Ho scoperto questi ritiri per un passaparola fattomi da un’amica. Il mio cuore desiderava avere un momento di ritiro con il Signore, ma non potevo immaginare quanto altro mi potesse regalare.
Appena arrivi al convento di San Damiano ti accorgi della particolarità della sua posizione. E’ appena sopra la cittadina, così da risultare distaccato da essa, ma allo stesso tempo totalmente parte della vita del paese. Così ci si sente a partecipare ai ritiri dalle suore Clarisse di Borgo Valsugana, si è lontani dalle frustrazioni e dai ritmi frenetici della quotidianità, ma perfettamente connessi con la propria vita.

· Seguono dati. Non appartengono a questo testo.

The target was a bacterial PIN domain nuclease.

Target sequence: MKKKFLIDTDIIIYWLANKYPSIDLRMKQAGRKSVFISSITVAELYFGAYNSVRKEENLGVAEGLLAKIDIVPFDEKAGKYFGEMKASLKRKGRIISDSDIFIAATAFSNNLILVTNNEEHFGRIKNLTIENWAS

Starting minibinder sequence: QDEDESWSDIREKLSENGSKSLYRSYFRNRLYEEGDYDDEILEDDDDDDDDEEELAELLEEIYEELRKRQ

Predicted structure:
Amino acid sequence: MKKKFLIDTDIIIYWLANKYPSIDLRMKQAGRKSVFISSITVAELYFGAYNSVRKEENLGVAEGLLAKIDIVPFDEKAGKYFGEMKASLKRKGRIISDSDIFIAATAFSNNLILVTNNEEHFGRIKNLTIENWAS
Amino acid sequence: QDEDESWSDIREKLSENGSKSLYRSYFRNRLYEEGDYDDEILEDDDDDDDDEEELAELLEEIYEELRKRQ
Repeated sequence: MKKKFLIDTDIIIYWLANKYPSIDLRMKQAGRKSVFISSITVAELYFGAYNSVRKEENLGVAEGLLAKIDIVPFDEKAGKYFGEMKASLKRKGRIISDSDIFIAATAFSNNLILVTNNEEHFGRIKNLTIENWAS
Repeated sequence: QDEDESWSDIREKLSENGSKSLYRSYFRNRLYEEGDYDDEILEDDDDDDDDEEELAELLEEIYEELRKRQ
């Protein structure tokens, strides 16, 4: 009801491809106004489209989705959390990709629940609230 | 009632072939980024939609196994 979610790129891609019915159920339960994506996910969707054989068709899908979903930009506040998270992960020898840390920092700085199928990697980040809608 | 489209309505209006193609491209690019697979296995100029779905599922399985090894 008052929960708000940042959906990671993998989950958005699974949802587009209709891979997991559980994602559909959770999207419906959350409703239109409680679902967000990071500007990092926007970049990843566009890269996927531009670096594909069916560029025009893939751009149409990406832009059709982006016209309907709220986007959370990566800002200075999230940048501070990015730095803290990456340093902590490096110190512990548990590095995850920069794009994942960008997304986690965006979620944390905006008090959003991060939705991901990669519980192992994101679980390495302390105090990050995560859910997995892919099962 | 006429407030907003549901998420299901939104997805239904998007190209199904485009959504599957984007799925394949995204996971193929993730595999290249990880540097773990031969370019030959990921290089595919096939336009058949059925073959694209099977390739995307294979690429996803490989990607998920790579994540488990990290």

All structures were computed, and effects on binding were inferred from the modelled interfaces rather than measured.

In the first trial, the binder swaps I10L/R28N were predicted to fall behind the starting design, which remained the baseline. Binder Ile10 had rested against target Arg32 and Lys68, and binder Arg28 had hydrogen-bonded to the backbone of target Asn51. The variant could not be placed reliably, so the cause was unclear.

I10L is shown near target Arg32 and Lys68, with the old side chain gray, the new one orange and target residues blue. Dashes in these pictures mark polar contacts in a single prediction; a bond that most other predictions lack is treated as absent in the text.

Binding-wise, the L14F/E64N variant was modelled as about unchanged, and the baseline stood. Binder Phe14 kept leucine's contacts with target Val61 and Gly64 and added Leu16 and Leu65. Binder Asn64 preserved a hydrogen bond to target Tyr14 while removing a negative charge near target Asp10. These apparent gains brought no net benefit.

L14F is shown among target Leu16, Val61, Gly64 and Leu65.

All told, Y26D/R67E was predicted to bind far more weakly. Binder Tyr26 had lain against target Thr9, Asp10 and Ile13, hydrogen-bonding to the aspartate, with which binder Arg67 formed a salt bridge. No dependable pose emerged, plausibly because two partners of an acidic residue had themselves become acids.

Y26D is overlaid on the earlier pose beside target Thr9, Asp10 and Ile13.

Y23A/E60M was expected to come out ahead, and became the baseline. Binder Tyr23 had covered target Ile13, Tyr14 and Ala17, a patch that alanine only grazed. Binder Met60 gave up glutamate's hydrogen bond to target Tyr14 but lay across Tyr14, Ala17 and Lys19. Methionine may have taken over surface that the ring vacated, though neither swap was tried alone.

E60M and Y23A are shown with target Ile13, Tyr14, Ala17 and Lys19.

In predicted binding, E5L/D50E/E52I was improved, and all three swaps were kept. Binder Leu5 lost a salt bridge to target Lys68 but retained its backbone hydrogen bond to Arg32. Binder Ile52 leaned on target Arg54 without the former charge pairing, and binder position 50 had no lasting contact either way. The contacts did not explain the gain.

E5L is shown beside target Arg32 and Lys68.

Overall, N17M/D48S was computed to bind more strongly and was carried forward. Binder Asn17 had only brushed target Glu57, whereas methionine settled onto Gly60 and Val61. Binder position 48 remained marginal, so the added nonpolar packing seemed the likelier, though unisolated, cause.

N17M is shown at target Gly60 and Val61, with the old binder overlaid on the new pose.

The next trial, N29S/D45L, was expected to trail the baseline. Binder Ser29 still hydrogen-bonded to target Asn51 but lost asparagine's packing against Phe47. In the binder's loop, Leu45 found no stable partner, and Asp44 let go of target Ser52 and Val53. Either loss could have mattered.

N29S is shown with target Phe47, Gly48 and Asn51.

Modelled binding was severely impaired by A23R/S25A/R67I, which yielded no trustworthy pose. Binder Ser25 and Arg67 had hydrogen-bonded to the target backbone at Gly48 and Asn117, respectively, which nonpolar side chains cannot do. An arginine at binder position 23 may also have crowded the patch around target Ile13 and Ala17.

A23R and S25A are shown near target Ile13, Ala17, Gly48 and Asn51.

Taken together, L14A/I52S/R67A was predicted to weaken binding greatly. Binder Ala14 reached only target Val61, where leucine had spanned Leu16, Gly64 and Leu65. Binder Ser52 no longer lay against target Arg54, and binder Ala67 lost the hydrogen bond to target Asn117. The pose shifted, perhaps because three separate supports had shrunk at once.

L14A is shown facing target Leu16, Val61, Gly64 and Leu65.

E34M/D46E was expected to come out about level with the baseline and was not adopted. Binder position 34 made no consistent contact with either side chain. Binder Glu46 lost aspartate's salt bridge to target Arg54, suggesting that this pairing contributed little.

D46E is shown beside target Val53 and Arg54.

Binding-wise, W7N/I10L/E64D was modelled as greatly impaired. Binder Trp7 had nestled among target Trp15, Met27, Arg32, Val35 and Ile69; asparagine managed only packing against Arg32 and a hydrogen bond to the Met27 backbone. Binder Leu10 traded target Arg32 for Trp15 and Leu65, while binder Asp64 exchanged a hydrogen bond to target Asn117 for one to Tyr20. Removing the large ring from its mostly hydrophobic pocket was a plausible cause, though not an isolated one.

Questo perché i ritiri non sono pensati solamente per avere un momento di stacco dalla quotidianità, ma piuttosto per farsi trasformare da un ascolto attento della voce Dio che, grazie al silenzio e alla preghiera, può finalmente farsi ascoltare chiaramente.
Le catechesi delle sorelle e il loro accompagnamento spirituale ti permettono di guardare alla tua vita con uno sguardo nuovo, di guardarla dall’alto; per poi ri-immergerti nelle tue giornate con la consapevolezza che tu sei più grande dei tuoi pensieri, che Dio è più grande del tuo cuore.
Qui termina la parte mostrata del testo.